Wojciech Weiss' Gemälde Der Obstgarten in der Abenddämmerung gehört zu den charakteristischen jungpolnischen Darstellungen von dunklen Gärten voller alter Apfelbäume, deren gebogene Äste Jugendstillinien bilden. Weiss' Obstgarten ist im Frühling gemalt, wenn die Baumkronen mit Blumen übersät sind. Die Stämme der Apfelbäume, die mit Kalk gekalkt sind, leuchten hell vor dem Hintergrund des in der Dunkelheit versinkenden Rasens. Im Hintergrund stehen dunkle Büsche einer pastellfarbenen Wiese gegenüber, die ihre ungewöhnliche Farbe den verblassenden Strahlen der untergehenden Sonne verdankt.
Der Ausschnitt des Gemäldes ist so kühn gewählt, dass er einem japanischen Holzschnitt ähnelt, und bekanntlich war Weiss von der fernöstlichen Kunst besonders inspiriert. In seinen Memoiren vermerkte er: "Japanischer Holzschnitt. Wunder der Gestaltung, enormer Geschmack für Farbe, eine andere Sicht der Natur. [...] Der klassische Kompositionsstil wich dem fernöstlichen Stil." So rahmt der Künstler die Landschaft bewusst ein und zeigt nur einen Ausschnitt, um den Ausdruck des dargestellten Motivs nach japanischem Vorbild zu verstärken.
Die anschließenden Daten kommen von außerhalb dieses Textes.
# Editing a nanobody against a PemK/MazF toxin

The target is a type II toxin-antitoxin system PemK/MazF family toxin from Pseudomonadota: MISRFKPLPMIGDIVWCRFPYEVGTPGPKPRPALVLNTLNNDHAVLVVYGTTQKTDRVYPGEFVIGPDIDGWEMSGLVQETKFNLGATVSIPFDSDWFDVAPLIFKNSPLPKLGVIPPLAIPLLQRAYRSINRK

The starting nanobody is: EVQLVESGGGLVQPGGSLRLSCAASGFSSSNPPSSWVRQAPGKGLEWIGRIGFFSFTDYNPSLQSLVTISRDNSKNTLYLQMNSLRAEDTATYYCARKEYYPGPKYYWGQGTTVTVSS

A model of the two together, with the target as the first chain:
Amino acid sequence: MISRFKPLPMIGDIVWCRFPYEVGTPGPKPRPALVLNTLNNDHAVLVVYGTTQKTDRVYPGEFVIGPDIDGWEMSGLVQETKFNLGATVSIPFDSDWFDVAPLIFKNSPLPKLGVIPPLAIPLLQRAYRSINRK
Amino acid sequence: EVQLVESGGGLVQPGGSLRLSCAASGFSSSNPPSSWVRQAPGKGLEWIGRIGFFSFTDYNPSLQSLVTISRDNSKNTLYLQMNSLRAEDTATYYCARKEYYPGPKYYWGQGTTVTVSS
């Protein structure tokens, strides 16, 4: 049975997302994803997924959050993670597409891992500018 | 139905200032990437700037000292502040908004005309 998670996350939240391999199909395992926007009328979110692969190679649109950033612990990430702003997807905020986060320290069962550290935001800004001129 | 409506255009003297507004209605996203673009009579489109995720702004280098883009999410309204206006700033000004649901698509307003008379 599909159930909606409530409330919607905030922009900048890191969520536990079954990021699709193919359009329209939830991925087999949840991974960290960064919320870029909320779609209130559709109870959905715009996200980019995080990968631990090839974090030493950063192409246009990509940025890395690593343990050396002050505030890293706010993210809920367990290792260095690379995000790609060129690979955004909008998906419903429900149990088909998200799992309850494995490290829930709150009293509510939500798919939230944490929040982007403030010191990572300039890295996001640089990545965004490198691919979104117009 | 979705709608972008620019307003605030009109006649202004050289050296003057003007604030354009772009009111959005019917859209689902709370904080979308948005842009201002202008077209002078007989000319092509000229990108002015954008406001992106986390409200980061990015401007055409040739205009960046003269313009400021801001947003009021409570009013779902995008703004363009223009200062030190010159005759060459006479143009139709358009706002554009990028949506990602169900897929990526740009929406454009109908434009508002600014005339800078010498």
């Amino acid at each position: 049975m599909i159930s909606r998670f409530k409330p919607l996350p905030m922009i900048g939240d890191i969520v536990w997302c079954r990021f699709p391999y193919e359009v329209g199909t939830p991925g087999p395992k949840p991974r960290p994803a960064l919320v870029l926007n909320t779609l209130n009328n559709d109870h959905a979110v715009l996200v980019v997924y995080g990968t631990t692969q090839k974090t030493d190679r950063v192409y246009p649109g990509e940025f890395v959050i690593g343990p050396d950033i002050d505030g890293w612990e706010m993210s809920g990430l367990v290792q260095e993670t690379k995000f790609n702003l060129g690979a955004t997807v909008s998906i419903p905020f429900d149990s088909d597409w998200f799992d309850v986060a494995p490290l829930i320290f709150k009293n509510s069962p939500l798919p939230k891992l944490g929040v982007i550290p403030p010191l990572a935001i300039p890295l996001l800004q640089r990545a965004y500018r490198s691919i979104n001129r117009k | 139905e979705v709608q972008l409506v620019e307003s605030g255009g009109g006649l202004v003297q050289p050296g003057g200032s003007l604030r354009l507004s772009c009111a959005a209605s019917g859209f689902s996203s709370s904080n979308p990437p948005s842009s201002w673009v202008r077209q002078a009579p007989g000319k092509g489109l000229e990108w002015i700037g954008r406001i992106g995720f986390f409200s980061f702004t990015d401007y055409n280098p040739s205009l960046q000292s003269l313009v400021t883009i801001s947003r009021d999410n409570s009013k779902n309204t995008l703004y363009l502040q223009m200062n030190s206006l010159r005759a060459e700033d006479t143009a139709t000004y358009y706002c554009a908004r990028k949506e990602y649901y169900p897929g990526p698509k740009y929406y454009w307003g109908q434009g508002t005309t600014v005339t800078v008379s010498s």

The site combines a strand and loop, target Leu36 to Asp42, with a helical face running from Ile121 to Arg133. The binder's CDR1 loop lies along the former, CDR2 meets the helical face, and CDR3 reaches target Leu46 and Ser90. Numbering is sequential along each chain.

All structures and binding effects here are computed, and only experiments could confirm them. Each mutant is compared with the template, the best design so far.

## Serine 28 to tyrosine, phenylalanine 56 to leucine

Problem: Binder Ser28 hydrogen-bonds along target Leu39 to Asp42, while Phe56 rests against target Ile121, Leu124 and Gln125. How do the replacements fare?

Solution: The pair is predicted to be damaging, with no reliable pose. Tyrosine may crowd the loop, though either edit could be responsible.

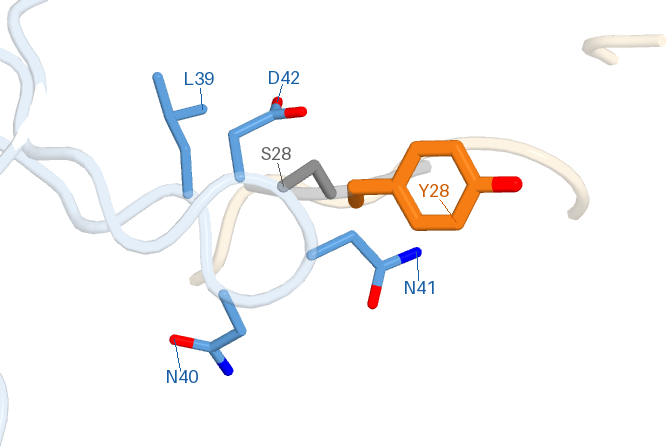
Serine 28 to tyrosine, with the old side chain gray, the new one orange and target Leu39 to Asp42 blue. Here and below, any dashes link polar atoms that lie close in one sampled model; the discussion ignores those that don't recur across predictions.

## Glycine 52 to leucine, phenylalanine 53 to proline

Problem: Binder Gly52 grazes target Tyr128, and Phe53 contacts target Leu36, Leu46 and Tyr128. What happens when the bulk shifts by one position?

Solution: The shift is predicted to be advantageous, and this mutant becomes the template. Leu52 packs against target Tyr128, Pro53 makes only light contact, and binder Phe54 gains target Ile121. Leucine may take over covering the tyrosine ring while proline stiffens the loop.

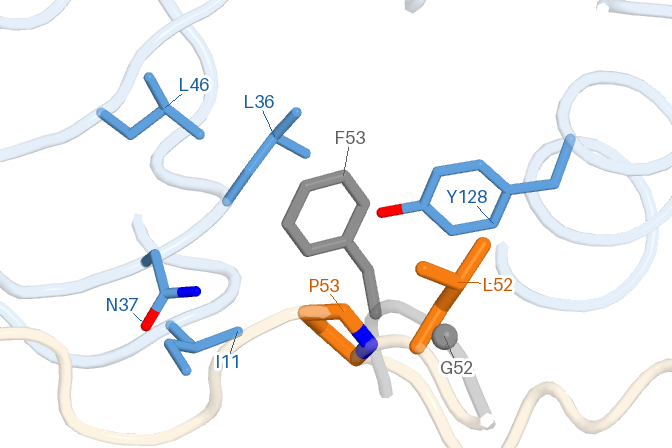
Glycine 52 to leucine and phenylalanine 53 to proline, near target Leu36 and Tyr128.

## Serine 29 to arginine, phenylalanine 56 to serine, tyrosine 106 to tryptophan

Damit bricht er endgültig mit den akademischen Vorbildern der Landschaftskomposition, die in der Regel durch antike Staffage bereichert werden.
Es lohnt sich, im Zusammenhang mit diesem Werk die Worte eines Kenners des Werks des Künstlers in Junges Polen, Professor Wiesław Juszczak, zu zitieren, der auf die besondere Tiefe der in den modernistischen Landschaften enthaltenen inneren Erfahrungen hinwies, die er als "innere und emotionale Landschaften" bezeichnete und die damit zusammenhängt, dass die Natur in Weiss' Werk "so zu einem [...] unentzifferbaren Wesen wird, das in seiner Stille und Fremdheit eingeschlossen ist."
Andererseits ist der Ausdruck, der von Weiss' Obstgarten in der Abenddämmerung ausgeht, angesichts des Bestrebens des Künstlers, die Malerei zu vertonen, nahe an den geheimnisvollen Klängen der Balladen von Frédéric Chopin.